Rabu (13/10/ 2021) Ganjar berkunjung ke Grobogan untuk memantau percepatan vaksinasi disana. Lokasi yang didatangi adalah program vaksinasi masal di Balai Desa Lajer, dan vaksinasi mobil keliling di SDN 1 Lajer. Di tempat itu, Ganjar melihat antusiasme masyarakat begitu tinggi untuk mengikuti program vaksinasi.

Grobogan ini penduduknya banyak, hampir 1,5 juta jiwa. Namun vaksinasinya masih cukup rendah. Makanya saya ingin memastikan ada percepatan,” katanya.

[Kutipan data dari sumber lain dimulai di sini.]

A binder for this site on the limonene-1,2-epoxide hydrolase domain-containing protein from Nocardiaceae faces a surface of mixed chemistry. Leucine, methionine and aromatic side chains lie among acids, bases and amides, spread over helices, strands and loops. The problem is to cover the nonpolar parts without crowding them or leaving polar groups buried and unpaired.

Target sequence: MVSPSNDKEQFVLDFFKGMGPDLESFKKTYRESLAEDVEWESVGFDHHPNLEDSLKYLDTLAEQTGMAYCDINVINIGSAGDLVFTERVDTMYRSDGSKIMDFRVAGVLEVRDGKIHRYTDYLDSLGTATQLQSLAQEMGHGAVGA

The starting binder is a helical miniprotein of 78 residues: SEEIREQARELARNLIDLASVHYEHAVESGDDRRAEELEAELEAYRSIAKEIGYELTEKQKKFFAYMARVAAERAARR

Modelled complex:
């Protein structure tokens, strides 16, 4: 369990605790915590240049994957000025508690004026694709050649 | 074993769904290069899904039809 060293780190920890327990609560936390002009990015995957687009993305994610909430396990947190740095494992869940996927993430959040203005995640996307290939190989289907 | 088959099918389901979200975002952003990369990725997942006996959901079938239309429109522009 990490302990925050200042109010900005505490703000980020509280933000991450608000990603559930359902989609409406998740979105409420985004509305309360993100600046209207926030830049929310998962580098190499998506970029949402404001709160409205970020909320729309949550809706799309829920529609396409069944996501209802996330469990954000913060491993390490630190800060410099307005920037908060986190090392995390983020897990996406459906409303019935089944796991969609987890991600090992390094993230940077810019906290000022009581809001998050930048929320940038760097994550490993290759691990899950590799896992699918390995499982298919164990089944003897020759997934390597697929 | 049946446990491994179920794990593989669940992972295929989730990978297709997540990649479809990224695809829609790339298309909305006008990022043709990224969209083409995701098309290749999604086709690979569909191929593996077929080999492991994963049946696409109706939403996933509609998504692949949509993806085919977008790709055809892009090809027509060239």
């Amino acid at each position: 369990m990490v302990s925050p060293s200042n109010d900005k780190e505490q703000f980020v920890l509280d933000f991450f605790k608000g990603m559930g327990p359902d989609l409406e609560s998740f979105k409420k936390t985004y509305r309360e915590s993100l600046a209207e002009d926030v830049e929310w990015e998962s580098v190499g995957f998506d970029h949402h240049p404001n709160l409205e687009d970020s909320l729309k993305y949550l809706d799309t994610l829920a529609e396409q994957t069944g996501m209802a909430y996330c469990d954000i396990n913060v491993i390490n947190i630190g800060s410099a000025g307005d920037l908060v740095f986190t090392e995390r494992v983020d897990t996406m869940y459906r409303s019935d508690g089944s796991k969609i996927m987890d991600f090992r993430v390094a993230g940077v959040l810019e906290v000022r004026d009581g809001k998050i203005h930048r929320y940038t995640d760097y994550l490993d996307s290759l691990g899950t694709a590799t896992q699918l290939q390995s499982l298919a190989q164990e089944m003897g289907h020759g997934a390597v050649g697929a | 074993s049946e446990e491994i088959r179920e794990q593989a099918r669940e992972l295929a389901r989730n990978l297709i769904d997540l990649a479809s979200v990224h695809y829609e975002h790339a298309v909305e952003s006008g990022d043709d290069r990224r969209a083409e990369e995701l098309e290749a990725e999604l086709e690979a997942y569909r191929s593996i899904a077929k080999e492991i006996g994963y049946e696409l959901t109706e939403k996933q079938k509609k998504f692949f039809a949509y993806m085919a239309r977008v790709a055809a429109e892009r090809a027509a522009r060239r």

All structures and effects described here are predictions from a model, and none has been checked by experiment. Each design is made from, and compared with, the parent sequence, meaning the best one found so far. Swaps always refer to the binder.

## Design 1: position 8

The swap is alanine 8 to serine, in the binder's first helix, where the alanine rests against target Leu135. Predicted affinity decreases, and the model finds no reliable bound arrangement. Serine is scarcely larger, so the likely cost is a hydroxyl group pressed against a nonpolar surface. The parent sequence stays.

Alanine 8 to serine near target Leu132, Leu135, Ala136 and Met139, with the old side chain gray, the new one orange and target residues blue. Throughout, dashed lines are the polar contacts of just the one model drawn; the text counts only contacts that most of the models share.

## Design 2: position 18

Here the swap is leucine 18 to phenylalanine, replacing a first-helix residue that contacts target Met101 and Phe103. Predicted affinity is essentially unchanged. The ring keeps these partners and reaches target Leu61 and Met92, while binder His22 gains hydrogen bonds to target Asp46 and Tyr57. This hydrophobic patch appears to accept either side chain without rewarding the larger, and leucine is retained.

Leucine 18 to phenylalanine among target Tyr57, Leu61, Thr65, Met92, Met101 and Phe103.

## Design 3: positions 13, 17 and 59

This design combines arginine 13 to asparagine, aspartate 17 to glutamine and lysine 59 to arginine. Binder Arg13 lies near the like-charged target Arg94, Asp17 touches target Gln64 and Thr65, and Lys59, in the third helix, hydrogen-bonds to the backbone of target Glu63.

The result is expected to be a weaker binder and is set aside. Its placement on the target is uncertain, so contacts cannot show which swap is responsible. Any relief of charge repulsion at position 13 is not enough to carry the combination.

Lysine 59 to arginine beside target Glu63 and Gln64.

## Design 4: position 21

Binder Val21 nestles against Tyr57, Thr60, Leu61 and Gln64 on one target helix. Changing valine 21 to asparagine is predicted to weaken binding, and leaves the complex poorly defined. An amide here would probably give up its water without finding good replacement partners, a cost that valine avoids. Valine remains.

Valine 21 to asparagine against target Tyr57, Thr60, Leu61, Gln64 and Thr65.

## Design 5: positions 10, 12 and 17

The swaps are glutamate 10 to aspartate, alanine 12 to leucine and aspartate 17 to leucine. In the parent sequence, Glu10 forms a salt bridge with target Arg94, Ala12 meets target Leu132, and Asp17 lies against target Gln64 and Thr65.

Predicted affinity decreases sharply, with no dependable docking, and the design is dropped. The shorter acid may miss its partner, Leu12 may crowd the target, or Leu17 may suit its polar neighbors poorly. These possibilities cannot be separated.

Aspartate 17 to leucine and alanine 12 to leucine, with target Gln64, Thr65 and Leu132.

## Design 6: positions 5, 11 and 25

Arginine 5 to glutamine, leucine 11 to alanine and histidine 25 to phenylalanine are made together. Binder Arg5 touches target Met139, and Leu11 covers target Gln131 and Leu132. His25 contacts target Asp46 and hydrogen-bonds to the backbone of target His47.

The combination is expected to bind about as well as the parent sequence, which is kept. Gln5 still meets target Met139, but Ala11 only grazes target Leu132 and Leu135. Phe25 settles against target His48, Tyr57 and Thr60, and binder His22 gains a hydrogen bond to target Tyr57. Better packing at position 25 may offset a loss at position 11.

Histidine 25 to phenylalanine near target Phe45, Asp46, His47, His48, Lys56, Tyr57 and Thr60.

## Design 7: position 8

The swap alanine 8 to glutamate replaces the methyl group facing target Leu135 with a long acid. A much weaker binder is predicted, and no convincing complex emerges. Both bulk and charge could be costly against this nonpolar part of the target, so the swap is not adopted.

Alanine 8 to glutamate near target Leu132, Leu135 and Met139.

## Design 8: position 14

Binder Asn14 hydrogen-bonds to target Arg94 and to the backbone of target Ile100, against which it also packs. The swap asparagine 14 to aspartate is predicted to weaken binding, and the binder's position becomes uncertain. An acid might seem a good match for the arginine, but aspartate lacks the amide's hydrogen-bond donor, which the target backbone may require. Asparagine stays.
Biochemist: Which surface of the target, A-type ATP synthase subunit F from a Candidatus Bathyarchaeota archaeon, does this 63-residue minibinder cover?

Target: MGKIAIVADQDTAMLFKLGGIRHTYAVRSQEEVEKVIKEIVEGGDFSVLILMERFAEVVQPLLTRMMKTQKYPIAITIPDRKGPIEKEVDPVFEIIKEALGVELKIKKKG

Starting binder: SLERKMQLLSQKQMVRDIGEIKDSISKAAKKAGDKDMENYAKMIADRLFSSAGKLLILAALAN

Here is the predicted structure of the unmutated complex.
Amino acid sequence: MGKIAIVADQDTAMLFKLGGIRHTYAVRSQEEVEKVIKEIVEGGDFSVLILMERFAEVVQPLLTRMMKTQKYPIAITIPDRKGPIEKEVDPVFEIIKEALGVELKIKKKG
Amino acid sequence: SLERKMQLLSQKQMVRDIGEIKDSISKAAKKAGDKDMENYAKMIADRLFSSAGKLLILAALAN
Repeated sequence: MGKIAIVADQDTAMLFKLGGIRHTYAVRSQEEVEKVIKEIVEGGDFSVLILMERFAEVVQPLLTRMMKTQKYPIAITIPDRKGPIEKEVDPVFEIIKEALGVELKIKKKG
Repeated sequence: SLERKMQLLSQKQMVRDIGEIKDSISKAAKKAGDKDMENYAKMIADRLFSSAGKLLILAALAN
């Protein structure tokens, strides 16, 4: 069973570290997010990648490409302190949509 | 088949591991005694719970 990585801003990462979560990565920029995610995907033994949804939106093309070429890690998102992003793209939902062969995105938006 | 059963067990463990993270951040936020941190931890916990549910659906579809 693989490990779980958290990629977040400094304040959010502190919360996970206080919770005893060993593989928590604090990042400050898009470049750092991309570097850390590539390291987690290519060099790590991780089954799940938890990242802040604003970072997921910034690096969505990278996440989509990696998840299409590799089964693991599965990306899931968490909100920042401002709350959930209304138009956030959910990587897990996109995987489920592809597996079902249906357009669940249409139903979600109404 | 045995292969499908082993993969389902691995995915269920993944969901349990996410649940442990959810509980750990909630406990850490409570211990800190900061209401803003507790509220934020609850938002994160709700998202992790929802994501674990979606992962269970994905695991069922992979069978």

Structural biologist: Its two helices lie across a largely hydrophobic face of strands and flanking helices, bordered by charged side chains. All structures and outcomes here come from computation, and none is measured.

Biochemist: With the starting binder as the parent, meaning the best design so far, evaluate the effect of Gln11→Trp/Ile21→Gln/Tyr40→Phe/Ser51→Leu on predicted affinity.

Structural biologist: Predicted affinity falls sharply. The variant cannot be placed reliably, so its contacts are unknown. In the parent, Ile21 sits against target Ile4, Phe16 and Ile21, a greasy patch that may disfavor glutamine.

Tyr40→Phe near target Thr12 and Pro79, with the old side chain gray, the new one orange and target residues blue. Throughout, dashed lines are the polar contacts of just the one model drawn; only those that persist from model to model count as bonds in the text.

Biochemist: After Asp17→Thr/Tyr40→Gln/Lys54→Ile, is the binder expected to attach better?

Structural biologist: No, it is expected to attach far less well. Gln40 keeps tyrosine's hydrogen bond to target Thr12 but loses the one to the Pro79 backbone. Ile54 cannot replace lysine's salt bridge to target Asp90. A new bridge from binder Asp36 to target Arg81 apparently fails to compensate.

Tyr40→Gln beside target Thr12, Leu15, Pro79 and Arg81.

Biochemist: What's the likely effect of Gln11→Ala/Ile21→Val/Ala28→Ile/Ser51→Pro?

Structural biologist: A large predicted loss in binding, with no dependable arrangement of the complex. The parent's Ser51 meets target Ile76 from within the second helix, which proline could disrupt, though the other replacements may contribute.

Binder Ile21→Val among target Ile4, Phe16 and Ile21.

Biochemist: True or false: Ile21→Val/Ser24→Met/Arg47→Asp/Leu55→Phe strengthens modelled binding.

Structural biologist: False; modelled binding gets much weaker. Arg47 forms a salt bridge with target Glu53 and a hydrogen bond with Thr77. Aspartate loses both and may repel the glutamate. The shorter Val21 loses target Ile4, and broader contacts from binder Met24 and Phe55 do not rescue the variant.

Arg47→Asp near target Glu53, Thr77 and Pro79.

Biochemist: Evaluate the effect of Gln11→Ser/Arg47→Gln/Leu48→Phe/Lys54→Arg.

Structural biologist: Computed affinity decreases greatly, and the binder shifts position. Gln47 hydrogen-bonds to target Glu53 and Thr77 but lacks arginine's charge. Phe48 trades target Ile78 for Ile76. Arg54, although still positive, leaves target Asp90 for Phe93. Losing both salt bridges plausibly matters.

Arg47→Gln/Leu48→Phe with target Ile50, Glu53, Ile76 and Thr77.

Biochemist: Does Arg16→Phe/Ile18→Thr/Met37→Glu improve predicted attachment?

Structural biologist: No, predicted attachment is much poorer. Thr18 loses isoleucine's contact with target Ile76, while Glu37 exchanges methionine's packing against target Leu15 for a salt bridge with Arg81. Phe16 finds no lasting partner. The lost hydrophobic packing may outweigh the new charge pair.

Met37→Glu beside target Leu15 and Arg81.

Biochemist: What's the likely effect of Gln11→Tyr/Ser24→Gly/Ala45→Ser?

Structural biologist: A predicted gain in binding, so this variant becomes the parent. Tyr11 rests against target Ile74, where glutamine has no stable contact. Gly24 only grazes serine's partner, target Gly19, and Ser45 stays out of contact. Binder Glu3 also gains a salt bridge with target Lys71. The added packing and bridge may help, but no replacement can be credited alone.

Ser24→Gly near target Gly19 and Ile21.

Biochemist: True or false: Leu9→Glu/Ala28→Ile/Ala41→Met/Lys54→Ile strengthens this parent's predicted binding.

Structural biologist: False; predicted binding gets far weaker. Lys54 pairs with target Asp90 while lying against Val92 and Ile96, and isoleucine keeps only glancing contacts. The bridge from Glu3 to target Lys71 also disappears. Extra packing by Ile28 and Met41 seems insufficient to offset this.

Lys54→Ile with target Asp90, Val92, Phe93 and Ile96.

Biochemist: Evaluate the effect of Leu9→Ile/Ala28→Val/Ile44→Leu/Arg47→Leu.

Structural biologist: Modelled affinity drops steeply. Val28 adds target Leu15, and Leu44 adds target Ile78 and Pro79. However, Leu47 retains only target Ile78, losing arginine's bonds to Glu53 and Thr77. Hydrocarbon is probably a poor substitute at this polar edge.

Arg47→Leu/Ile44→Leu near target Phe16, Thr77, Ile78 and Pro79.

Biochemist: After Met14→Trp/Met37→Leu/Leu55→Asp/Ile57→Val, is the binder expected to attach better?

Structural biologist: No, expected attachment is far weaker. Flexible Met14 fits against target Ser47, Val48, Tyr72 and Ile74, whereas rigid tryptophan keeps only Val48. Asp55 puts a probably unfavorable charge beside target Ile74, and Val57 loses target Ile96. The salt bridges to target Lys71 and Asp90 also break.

Ganjar optimis percepatan vaksinasi di Grobogan bisa tercapai. Sebab, ia melihat masyarakatnya sangat antusias dan tidak memilih jenis vaksin.

“Kalau di daerah lain minta Pak saya Sinovac saja. Kalau di Grobogan ini apa saja mau dan bisa terima. Masyarakatnya oke, kasepuhan juga antusias. Maka semangat ini yang harus kita dorong,” jelasnya.

Baca Juga :   Ganjar Ubah Pola Vaksinasi Covid-19 Terhadap Lansia

Ganjar juga mengapresiasi langkah Pemkab Grobogan yang melaksanakan vaksinasi sampai ke desa-desa. Mulai balai desa, puskesmas dan lainnya. Dengan cara seperti itu, percepatan pasti bisa dilakukan.

Ia juga mengungkapkan, pihaknya akan membantu untuk mencapai target 50 persen tersebut.

“Nanti kita bantu agar segera mencapai target 50 persen. Sehingga, levelingnya yang sudah bagus tidak naik hanya karena suntikannya kurang. Tugas saya nanti komunikasi ke Menkes agar daerah dengan jumlah penduduk besar seperti Grobogan ini, mendapat alokasi yang lebih banyak,” pungkasnya.

Sementara itu, Bupati Grobogan Sri Sumarni mengatakan, vaksinasi dosis pertama di Grobogan saat ini baru mencapai 36,96 persen. Sementara dosis kedua, baru mencapai 15,69 persen.

“Kalau mau mengejar target 50 persen masih jauh, soalnya penduduk kami di sini hampir 1,5 juta. Makanya saya selalu minta diperhatikan, kalau pembagiannya tidak proporsional kita akan ketinggalan terus,” katanya.

Ia membenarkan, masyarakat Grobogan antusias untuk divaksin. Mereka siap divaksin apa saja jenisnya tanpa mempersoalkan seperti di daerah lain.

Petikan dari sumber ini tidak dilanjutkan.